Exact repetition, please: start with the line where "F32->Y against target" appears and stop after the final line of the records.

INPUT RECORDS below:

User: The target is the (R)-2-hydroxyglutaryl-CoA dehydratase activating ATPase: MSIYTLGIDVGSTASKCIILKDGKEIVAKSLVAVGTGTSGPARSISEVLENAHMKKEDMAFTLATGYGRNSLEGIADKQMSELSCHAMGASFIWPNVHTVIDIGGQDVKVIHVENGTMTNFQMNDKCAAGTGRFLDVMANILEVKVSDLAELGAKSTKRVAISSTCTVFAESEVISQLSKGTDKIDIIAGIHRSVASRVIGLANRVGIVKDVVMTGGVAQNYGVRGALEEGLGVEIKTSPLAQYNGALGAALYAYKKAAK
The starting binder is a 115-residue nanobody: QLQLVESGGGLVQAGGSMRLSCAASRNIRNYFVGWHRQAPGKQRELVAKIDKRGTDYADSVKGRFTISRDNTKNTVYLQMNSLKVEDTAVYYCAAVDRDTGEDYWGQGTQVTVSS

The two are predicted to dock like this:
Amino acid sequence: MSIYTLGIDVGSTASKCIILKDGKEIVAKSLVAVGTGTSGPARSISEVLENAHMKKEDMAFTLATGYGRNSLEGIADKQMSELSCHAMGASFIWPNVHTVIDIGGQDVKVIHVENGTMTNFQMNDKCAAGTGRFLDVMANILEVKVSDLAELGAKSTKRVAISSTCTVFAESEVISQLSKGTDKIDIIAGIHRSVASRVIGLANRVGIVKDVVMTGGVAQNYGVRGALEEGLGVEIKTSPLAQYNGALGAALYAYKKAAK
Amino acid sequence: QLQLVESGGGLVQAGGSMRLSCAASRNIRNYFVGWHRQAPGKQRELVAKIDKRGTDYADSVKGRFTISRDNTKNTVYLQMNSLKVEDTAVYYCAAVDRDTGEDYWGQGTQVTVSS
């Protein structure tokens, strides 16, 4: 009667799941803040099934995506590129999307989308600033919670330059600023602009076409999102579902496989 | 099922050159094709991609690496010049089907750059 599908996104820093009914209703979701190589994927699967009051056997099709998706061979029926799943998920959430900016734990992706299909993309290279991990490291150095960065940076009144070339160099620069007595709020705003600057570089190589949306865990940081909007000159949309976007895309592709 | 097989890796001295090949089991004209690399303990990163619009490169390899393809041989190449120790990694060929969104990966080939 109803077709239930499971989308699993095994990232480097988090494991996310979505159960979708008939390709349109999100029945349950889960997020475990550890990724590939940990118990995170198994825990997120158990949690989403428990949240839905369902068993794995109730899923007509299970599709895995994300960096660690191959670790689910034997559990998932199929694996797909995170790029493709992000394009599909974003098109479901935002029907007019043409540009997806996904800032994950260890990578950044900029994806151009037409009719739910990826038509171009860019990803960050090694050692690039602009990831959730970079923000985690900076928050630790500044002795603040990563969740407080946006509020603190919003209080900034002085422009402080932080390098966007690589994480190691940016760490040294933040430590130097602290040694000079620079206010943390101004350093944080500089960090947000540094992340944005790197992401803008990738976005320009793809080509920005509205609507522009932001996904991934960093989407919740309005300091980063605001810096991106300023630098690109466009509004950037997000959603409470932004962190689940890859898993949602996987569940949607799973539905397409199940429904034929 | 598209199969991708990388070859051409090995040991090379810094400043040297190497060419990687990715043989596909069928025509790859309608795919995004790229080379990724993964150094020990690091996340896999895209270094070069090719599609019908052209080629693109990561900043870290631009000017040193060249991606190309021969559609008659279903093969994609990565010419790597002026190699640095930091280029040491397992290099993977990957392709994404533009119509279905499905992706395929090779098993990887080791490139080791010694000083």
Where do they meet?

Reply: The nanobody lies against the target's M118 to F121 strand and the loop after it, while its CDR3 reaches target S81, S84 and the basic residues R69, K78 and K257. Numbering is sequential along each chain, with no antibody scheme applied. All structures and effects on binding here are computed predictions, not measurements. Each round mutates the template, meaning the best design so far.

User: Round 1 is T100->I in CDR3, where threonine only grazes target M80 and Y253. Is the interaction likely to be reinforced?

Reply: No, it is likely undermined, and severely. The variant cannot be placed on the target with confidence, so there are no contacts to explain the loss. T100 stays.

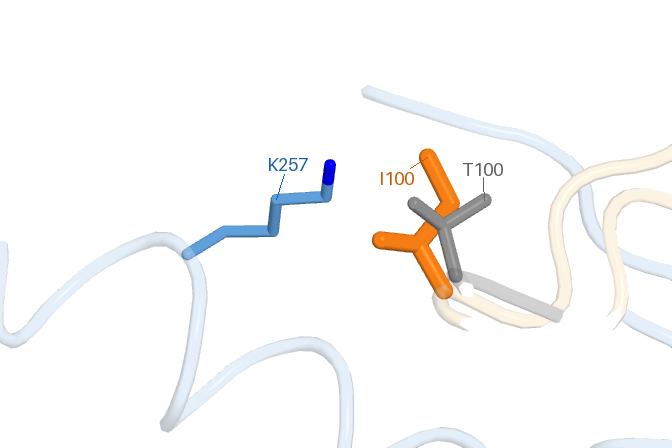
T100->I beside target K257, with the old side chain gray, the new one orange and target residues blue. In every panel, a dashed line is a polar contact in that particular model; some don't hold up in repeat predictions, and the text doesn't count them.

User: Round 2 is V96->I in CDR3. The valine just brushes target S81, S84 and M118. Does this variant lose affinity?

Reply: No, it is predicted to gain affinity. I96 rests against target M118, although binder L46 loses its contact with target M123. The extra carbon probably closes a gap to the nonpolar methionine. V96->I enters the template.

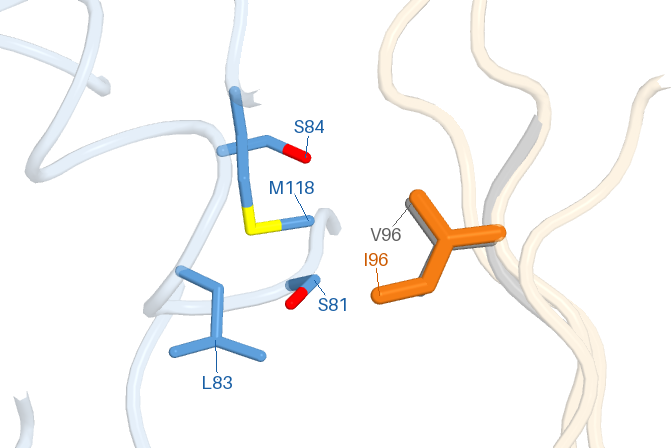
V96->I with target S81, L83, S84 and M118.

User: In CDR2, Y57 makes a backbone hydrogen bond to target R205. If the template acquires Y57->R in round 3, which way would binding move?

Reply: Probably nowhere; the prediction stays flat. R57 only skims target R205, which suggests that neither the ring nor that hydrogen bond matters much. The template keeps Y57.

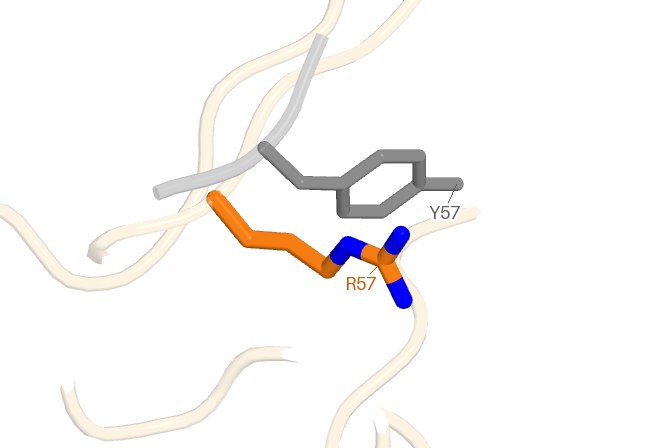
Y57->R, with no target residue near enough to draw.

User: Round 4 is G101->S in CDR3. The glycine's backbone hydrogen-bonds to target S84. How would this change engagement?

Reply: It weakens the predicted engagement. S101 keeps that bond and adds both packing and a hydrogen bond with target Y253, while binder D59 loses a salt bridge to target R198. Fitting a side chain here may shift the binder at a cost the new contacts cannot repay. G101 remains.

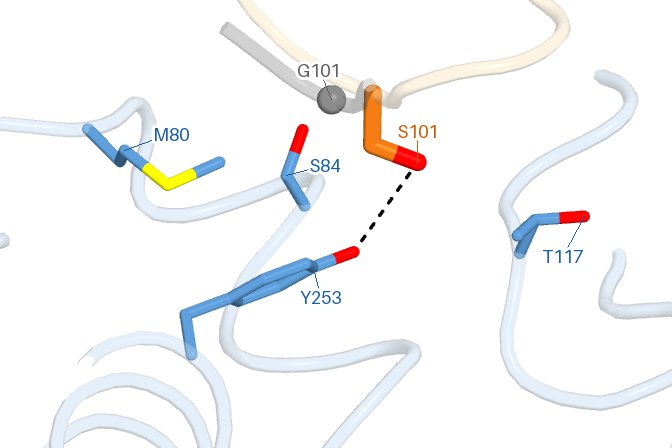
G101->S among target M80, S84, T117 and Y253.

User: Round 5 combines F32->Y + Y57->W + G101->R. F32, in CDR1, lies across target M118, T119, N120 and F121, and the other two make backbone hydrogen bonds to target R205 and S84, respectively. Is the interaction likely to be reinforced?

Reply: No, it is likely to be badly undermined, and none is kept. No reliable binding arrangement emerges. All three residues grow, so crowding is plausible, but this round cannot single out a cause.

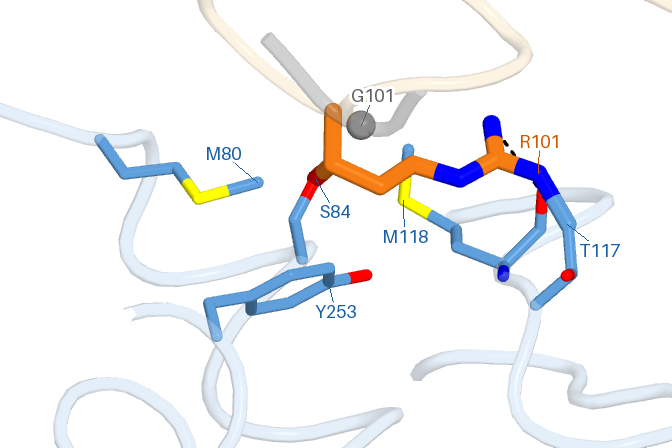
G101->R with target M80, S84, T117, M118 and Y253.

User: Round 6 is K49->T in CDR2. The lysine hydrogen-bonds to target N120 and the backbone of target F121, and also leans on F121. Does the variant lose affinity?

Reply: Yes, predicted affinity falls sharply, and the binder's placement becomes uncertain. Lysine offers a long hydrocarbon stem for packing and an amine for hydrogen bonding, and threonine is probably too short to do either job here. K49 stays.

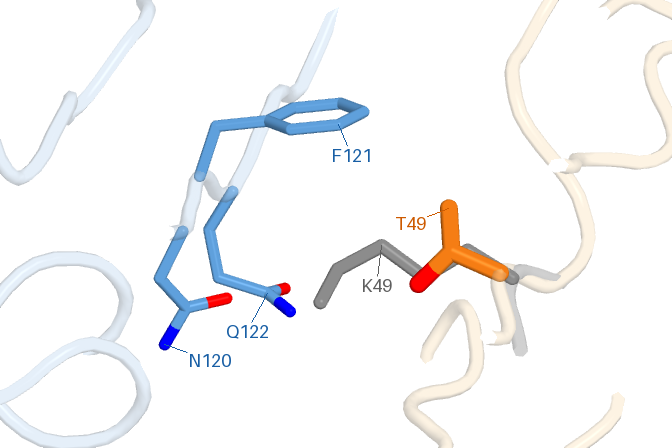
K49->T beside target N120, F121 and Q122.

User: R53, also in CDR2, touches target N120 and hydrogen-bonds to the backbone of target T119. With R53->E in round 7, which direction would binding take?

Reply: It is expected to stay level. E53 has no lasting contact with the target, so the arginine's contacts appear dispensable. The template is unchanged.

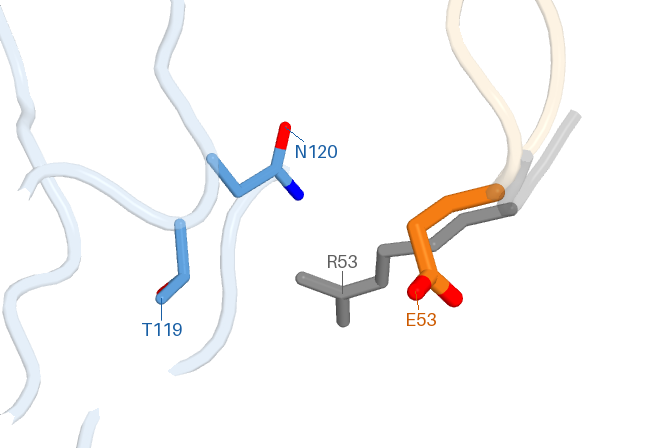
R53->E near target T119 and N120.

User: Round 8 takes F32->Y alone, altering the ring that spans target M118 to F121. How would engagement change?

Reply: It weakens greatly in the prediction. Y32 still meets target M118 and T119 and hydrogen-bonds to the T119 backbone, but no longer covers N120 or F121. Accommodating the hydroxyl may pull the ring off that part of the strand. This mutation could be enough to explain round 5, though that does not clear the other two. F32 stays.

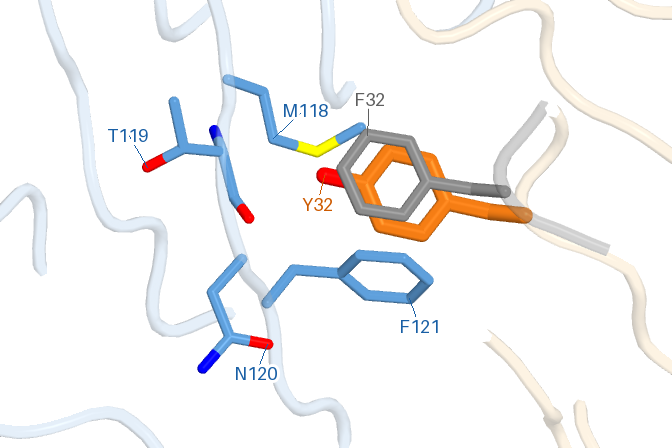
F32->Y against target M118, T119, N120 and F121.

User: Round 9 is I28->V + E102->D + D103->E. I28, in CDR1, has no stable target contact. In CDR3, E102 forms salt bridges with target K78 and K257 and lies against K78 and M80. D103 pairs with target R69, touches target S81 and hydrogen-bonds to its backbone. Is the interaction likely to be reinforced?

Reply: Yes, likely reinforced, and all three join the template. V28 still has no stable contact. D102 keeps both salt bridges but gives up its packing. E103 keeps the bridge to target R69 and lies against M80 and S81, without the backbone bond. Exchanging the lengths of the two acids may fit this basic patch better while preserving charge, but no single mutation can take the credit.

End of INPUT RECORDS.

RESULT:
F32->Y against target M118, T119, N120 and F121.

User: Round 9 is I28->V + E102->D + D103->E. I28, in CDR1, has no stable target contact. In CDR3, E102 forms salt bridges with target K78 and K257 and lies against K78 and M80. D103 pairs with target R69, touches target S81 and hydrogen-bonds to its backbone. Is the interaction likely to be reinforced?

Reply: Yes, likely reinforced, and all three join the template. V28 still has no stable contact. D102 keeps both salt bridges but gives up its packing. E103 keeps the bridge to target R69 and lies against M80 and S81, without the backbone bond. Exchanging the lengths of the two acids may fit this basic patch better while preserving charge, but no single mutation can take the credit.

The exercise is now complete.